Libreville au cœur de l’évaluation internationale contre la corruption

À Libreville, la capitale gabonaise, le vice-président du gouvernement, Hermann Immongault, a lancé officiellement lundi 29 juin 2026 les travaux du deuxième cycle du mécanisme d’examen de l’application de la Convention des Nations Unies contre la corruption (CNUCC). Cette mission, qui s’étendra sur quatre jours, rassemble des techniciens gabonais, des experts de l’ONUDC ainsi que des partenaires internationaux. Son objectif ? Évaluer les avancées réalisées par le Gabon dans la prévention et la lutte contre les pratiques corruptrices.

Un engagement historique pour la transparence publique

Le Gabon, signataire de la CNUCC depuis le 1er octobre 2007, poursuit une dynamique de réformes ambitieuses. Ces mesures visent à renforcer la transparence administrative, à promouvoir l’éthique dans la gestion publique et à améliorer la gouvernance institutionnelle. Une approche jugée indispensable pour garantir un développement économique et social durable.

Lors de son discours d’ouverture, Hermann Immongault a souligné l’importance cruciale de l’intégrité publique :

« Une administration intègre est le socle d’une action gouvernementale performante. Elle sécurise les investissements, renforce la compétitivité du pays et crée les conditions d’une croissance inclusive et équitable. »

Un dialogue direct pour renforcer la coopération internationale

Pour Séraphin Ondoumba, point focal de l’ONUDC et membre de la Commission nationale de lutte contre la corruption et l’enrichissement illicite (CNLCEI), cette rencontre dépasse le cadre technique. Elle représente une opportunité unique de consolider la coopération entre États et de diffuser les meilleures pratiques en matière de prévention de la corruption.
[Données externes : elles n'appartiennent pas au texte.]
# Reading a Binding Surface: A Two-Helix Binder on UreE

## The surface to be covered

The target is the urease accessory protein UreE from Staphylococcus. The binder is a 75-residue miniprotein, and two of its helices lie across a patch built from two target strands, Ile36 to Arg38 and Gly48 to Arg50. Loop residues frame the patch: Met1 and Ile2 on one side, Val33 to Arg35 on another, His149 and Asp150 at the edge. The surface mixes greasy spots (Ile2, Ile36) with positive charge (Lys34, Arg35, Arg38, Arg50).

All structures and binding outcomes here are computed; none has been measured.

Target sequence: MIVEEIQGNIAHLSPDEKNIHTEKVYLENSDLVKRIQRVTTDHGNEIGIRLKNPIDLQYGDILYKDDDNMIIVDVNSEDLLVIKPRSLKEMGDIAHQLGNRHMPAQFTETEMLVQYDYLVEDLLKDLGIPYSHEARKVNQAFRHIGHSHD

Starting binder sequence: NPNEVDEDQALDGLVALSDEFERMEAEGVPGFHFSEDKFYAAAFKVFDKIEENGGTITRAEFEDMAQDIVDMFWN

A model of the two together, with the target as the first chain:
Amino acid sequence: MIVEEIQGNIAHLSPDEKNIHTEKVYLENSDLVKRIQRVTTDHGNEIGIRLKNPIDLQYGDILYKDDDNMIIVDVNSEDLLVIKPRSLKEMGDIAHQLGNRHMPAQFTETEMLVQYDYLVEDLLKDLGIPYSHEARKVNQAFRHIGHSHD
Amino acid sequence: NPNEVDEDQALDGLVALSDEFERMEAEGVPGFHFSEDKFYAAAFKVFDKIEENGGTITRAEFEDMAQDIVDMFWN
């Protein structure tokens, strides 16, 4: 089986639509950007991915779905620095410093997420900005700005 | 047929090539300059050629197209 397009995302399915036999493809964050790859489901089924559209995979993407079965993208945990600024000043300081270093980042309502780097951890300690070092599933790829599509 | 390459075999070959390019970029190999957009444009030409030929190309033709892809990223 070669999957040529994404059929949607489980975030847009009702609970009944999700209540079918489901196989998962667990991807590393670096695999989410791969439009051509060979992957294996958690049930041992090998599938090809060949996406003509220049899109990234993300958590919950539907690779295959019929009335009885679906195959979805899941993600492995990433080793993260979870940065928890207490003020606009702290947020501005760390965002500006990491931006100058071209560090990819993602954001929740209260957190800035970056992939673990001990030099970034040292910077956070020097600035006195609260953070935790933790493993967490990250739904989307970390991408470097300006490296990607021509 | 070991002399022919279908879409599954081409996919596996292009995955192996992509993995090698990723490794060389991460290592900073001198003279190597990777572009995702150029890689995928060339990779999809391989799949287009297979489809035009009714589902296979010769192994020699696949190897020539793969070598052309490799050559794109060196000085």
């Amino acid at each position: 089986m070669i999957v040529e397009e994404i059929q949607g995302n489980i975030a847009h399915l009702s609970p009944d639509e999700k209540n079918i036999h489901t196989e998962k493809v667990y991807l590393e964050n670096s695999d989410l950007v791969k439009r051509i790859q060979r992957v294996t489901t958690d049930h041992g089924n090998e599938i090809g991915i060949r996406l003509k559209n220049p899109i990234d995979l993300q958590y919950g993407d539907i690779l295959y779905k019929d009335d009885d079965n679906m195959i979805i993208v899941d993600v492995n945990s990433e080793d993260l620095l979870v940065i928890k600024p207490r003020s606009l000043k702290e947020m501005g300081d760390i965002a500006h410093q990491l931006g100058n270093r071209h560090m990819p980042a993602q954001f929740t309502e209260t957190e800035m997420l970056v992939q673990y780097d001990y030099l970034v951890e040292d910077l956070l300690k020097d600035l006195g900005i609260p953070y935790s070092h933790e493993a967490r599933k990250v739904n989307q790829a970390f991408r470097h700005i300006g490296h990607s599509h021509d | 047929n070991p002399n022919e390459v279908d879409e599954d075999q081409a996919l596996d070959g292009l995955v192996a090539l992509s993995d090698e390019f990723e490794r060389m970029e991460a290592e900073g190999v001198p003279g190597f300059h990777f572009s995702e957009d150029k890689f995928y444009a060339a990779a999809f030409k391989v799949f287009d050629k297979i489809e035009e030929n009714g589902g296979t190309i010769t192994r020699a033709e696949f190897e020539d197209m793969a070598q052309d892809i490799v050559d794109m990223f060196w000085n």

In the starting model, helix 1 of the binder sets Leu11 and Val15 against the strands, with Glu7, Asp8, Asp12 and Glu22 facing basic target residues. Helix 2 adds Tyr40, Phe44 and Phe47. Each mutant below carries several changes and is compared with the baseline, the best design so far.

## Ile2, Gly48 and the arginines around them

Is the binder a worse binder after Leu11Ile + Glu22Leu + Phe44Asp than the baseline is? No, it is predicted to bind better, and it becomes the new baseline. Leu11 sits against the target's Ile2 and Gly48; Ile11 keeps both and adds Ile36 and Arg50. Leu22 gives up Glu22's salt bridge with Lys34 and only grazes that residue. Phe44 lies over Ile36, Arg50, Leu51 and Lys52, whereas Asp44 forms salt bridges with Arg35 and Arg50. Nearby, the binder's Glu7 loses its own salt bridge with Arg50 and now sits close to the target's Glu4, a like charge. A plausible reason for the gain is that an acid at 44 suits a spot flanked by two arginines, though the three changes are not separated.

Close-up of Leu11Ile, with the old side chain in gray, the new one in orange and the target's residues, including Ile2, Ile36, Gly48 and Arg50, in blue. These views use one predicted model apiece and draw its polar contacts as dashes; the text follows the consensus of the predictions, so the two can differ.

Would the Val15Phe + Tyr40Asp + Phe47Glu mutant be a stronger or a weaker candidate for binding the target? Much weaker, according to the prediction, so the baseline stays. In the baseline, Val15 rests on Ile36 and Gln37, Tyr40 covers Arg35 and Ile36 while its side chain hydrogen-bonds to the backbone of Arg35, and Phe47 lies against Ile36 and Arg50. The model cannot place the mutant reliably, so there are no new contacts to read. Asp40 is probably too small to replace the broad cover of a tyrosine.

« Ce dialogue direct permettra non seulement de mesurer les progrès accomplis, mais aussi de renforcer les synergies entre les pays engagés dans cette lutte. L’échange d’expériences et de solutions concrètes sera un atout majeur pour tous les participants. »

Le Chef de mission de l’ONUDC, Mohamed Cherbal, a précisé que l’évaluation portera principalement sur les mesures préventives et le recouvrement des avoirs illicites. Une analyse approfondie des dispositifs gabonais sera menée tout au long de la semaine.

Un processus d’évaluation en deux temps

Cette mission s’inscrit dans le cadre du deuxième cycle d’examen de la CNUCC, axé sur la prévention et la récupération des actifs détournés. Elle succède au premier cycle lancé en 2010, qui avait évalué les chapitres relatifs à l’incrimination des actes de corruption et à la coopération internationale. À l’époque, une mission d’évaluation avait été conduite par des experts de la Sierra Leone et de la République démocratique populaire lao entre le 21 et le 23 avril 2015.

Les conclusions de cette nouvelle évaluation, qui se déroulera du 29 juin au 1er juillet 2026, devraient permettre d’orienter les futures réformes et de renforcer les mécanismes nationaux de contrôle et de récupération des fonds illégalement acquis. L’objectif ultime ? Bâtir une administration plus transparente, efficace et responsable envers les citoyens.

Une vision stratégique pour l’avenir

Le président de la CNLCEI, Nestor Mbou, a salué cette initiative comme une étape essentielle pour améliorer en continu les politiques publiques. Selon lui, ce dialogue permettra non seulement d’identifier les bonnes pratiques, mais aussi de repérer les défis persistants et de proposer des recommandations concrètes pour accélérer la mise en œuvre des stratégies nationales.

« Ce processus d’évaluation ne se limite pas à un contrôle formel. Il s’agit d’une véritable opportunité pour le Gabon de progresser, d’innover et de s’inspirer des expériences internationales afin de construire un avenir plus juste et plus équitable. »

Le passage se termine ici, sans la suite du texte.